3. Eutrophication: This is a big exam favorite! Here is the step-by-step process:
- 1. Excess fertilisers wash into a lake/river.
- 2. This causes algae to grow rapidly (an "algal bloom").
- 3. Algae block the sunlight, so plants below die.
- 4. Bacteria decompose the dead plants and use up all the oxygen through respiration.
- 5. Fish and other animals die because there isn't enough oxygen.
Conservation and Reforestation (The Good News)
Humans can also help biodiversity by:
- Conservation: Protecting habitats or creating "seed banks" and captive breeding programs.
- Reforestation: Planting trees to restore forests that were cut down. This provides habitats and helps reduce CO2 in the atmosphere.
Did you know? High biodiversity helps us too! Many of our medicines are discovered in wild plants and animals.
5. Material Cycles
Materials like carbon, water, and nitrogen are "recycled" through ecosystems so they can be used over and over again.
The Carbon Cycle
Carbon moves between the air and living things through several processes:
- Photosynthesis: Plants take CO2 out of the atmosphere.
- Respiration: Animals and plants put CO2 back into the atmosphere.
- Combustion: Burning wood or fossil fuels releases CO2.
- Decomposition: Microorganisms (decomposers) break down dead matter and release CO2 as they respire.
The Water Cycle
1. Evaporation: Sun heats the water in oceans/lakes, turning it into vapor.
2. Transpiration: Water evaporates from the leaves of plants.
3. Condensation: Vapor cools to form clouds.
4. Precipitation: Water falls as rain or snow.

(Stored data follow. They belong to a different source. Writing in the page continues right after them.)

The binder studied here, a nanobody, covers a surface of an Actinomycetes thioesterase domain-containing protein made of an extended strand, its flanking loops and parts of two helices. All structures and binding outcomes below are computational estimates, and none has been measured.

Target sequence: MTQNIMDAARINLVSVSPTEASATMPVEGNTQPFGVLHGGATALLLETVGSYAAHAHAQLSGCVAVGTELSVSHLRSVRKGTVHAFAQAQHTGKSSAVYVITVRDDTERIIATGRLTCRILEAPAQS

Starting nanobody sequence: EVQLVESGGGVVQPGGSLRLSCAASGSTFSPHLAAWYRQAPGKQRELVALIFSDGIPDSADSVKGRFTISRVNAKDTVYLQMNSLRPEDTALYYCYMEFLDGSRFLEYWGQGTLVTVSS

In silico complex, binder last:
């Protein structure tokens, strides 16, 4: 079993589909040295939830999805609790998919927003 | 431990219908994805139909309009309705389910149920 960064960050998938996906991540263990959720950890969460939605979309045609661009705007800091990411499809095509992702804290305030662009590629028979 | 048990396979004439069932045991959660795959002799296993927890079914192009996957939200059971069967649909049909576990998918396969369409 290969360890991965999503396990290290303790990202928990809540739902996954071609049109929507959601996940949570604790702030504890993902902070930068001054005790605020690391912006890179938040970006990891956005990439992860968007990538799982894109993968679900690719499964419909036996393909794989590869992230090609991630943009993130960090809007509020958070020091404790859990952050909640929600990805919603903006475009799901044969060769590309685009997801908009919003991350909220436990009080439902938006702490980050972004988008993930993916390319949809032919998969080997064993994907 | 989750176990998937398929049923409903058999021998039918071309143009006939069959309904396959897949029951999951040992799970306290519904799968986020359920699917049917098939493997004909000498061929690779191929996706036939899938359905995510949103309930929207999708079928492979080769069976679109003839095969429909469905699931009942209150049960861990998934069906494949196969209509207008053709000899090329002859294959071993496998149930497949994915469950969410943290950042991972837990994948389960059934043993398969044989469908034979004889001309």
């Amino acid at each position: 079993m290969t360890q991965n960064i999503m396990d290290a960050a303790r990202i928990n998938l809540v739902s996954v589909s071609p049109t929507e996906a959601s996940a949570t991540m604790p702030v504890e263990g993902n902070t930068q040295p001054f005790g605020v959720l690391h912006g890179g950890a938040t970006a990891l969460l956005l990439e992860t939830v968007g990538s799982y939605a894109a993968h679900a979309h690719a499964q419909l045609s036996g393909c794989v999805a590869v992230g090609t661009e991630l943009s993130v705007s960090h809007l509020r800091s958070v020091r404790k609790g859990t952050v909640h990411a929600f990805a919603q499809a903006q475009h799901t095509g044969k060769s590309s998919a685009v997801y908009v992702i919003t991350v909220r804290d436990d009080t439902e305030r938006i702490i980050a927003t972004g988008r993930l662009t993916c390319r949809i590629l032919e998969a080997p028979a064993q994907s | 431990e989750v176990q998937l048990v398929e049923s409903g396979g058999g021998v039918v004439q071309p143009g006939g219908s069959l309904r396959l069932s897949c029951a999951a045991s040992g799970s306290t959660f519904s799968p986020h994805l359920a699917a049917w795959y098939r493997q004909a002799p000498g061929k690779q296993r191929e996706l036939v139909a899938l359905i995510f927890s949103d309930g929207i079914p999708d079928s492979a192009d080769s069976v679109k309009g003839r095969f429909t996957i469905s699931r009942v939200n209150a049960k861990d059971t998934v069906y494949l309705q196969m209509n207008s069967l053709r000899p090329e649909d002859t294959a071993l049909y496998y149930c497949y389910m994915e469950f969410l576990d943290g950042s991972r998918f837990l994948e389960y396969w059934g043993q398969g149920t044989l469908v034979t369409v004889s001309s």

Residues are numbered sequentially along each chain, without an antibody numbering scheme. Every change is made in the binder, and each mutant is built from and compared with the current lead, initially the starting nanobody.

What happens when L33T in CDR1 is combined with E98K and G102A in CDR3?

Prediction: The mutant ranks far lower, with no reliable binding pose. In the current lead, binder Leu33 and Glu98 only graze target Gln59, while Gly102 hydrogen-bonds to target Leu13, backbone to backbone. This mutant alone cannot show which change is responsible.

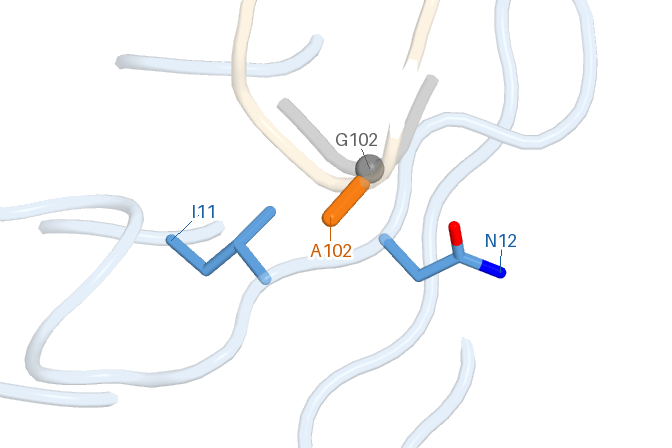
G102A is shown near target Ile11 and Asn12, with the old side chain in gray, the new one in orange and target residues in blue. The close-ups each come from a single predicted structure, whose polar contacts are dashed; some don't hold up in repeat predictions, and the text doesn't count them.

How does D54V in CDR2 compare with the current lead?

In areas of drought, humans use desalination to turn salty seawater into potable (drinkable) water.
The Nitrogen Cycle
Plants need nitrates to grow, but they can't take nitrogen gas straight from the air. They need help from bacteria:
- Nitrogen-fixing bacteria: Turn nitrogen gas from the air into nitrogen compounds in the soil.

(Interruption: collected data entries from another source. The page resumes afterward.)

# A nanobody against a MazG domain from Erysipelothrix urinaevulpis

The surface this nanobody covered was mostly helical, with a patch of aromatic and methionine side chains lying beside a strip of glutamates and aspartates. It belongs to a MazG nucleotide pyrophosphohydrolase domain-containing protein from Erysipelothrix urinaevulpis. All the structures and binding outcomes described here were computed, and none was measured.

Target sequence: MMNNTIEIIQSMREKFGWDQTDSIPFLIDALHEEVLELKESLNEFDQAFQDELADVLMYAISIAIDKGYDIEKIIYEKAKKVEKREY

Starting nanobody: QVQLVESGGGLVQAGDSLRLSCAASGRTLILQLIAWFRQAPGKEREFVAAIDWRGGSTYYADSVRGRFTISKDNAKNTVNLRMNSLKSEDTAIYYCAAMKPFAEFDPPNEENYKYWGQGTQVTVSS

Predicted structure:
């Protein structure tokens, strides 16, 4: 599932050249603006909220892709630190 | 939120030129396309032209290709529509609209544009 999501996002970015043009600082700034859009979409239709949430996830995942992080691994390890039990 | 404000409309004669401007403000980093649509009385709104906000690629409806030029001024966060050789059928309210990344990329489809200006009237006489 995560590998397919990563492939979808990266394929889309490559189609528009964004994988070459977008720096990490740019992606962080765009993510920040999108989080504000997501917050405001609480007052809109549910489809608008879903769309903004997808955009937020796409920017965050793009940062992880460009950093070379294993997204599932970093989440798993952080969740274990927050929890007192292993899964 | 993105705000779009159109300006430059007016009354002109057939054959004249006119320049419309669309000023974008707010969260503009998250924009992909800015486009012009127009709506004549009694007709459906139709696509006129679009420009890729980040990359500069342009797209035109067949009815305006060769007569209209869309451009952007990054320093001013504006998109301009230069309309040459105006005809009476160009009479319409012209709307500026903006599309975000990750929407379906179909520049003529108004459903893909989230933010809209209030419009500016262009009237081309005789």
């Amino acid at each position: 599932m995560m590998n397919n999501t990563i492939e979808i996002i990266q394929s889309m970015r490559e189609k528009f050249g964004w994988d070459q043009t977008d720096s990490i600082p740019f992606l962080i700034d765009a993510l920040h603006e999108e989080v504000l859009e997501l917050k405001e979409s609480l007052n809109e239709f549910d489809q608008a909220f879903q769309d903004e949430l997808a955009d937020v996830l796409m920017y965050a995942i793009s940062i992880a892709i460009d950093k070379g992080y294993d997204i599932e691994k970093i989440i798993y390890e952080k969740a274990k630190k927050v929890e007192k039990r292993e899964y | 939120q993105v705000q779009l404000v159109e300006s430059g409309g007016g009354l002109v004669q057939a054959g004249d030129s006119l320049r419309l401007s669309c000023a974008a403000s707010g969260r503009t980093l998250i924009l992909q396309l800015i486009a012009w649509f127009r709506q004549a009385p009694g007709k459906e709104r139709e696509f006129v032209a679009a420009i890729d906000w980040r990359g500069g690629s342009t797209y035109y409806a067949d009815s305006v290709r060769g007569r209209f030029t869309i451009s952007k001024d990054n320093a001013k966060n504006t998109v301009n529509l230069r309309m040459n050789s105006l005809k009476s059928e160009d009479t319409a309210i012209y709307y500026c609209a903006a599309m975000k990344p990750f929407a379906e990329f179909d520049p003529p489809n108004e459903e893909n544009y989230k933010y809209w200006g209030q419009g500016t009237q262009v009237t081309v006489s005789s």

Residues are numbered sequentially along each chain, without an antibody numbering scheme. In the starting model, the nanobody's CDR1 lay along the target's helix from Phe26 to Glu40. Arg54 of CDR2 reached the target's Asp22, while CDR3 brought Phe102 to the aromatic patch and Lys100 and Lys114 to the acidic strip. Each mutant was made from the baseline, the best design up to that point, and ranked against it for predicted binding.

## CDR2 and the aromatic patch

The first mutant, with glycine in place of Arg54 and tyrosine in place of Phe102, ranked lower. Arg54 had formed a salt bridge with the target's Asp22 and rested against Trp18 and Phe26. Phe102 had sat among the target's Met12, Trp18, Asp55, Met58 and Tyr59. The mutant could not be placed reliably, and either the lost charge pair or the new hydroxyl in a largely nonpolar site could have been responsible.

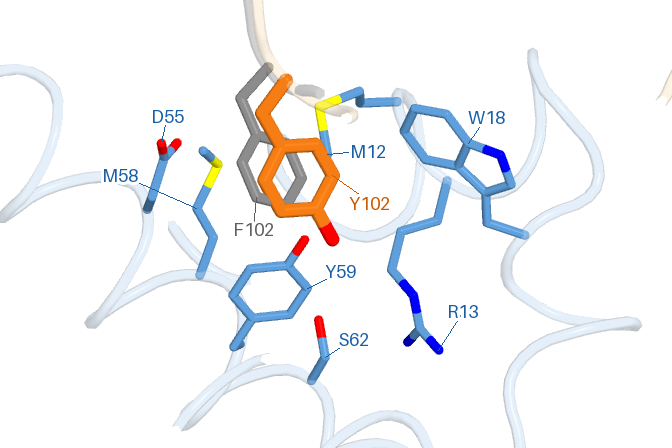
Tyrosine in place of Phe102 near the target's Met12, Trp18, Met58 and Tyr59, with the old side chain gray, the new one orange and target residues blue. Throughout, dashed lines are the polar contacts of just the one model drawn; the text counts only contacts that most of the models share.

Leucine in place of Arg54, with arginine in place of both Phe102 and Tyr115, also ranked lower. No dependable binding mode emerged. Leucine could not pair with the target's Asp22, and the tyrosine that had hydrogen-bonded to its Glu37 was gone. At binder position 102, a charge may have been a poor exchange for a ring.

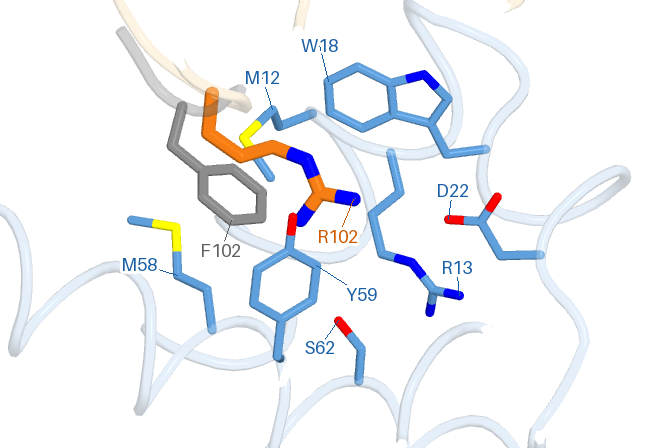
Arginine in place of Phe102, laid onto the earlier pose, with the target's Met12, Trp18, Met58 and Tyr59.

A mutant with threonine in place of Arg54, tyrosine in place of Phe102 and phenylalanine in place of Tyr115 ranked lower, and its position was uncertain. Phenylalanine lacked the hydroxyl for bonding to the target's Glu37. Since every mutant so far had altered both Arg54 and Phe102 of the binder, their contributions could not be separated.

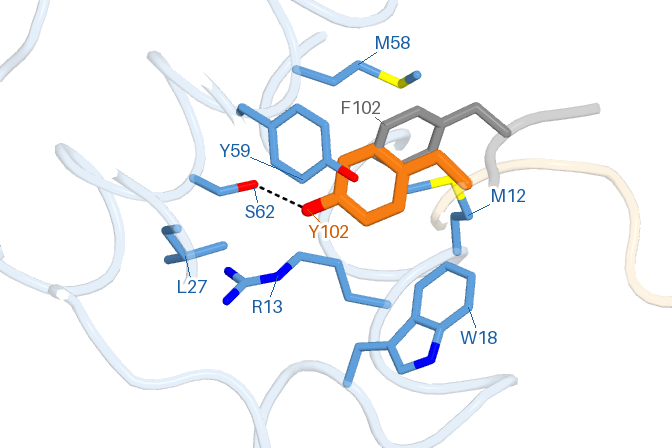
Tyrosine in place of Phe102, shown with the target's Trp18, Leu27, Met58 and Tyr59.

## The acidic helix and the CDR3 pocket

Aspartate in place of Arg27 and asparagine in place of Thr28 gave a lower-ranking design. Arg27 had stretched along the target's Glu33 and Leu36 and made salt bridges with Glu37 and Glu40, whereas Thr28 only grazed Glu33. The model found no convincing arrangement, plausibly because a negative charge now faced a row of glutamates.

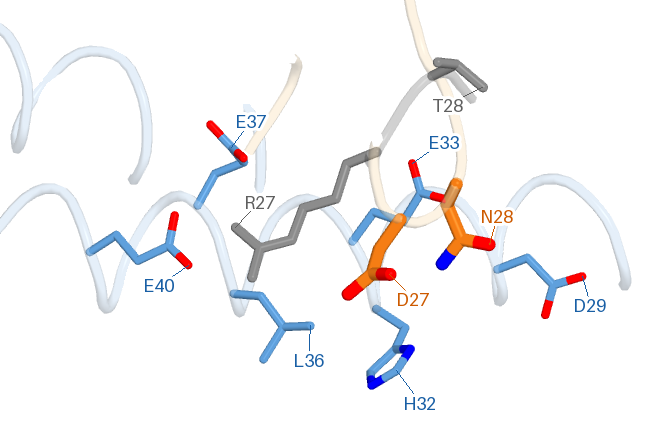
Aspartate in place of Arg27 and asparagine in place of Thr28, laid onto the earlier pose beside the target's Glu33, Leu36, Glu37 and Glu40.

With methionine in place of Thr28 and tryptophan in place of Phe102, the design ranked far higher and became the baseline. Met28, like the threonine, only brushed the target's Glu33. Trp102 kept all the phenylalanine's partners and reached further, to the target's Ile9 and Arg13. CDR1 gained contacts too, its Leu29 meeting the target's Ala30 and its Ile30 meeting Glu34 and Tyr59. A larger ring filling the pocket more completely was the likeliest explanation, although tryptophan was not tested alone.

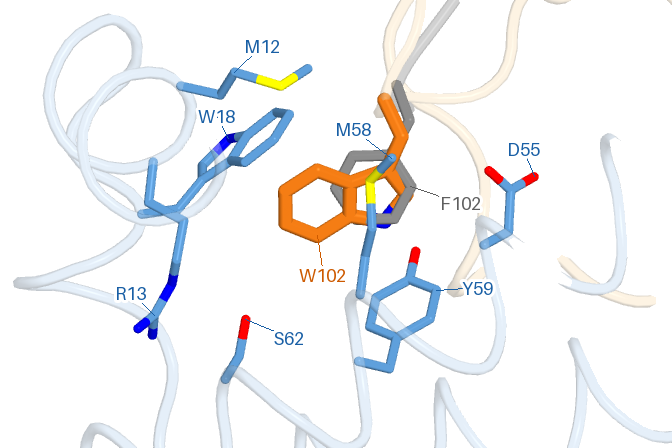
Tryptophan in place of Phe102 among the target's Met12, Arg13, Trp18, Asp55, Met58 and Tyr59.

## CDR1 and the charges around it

- Nitrifying bacteria: Turn ammonia into nitrates.
- Denitrifying bacteria: Turn nitrates back into nitrogen gas (bad for plants!).
- Decomposers: Break down proteins in dead animals/plants into ammonia.
Farmers can increase nitrates by using fertilisers or crop rotation (planting peas or beans, which have nitrogen-fixing bacteria in their roots).
Memory Aid:
- Fixing bacteria = Fix the nitrogen into the soil.
- De-nitrifying = De-lete (remove) the nitrates from the soil.
Final Key Takeaway: Nature is a giant loop. Every atom of carbon or drop of water has likely been part of a dinosaur, a tree, or a cloud before it got to you!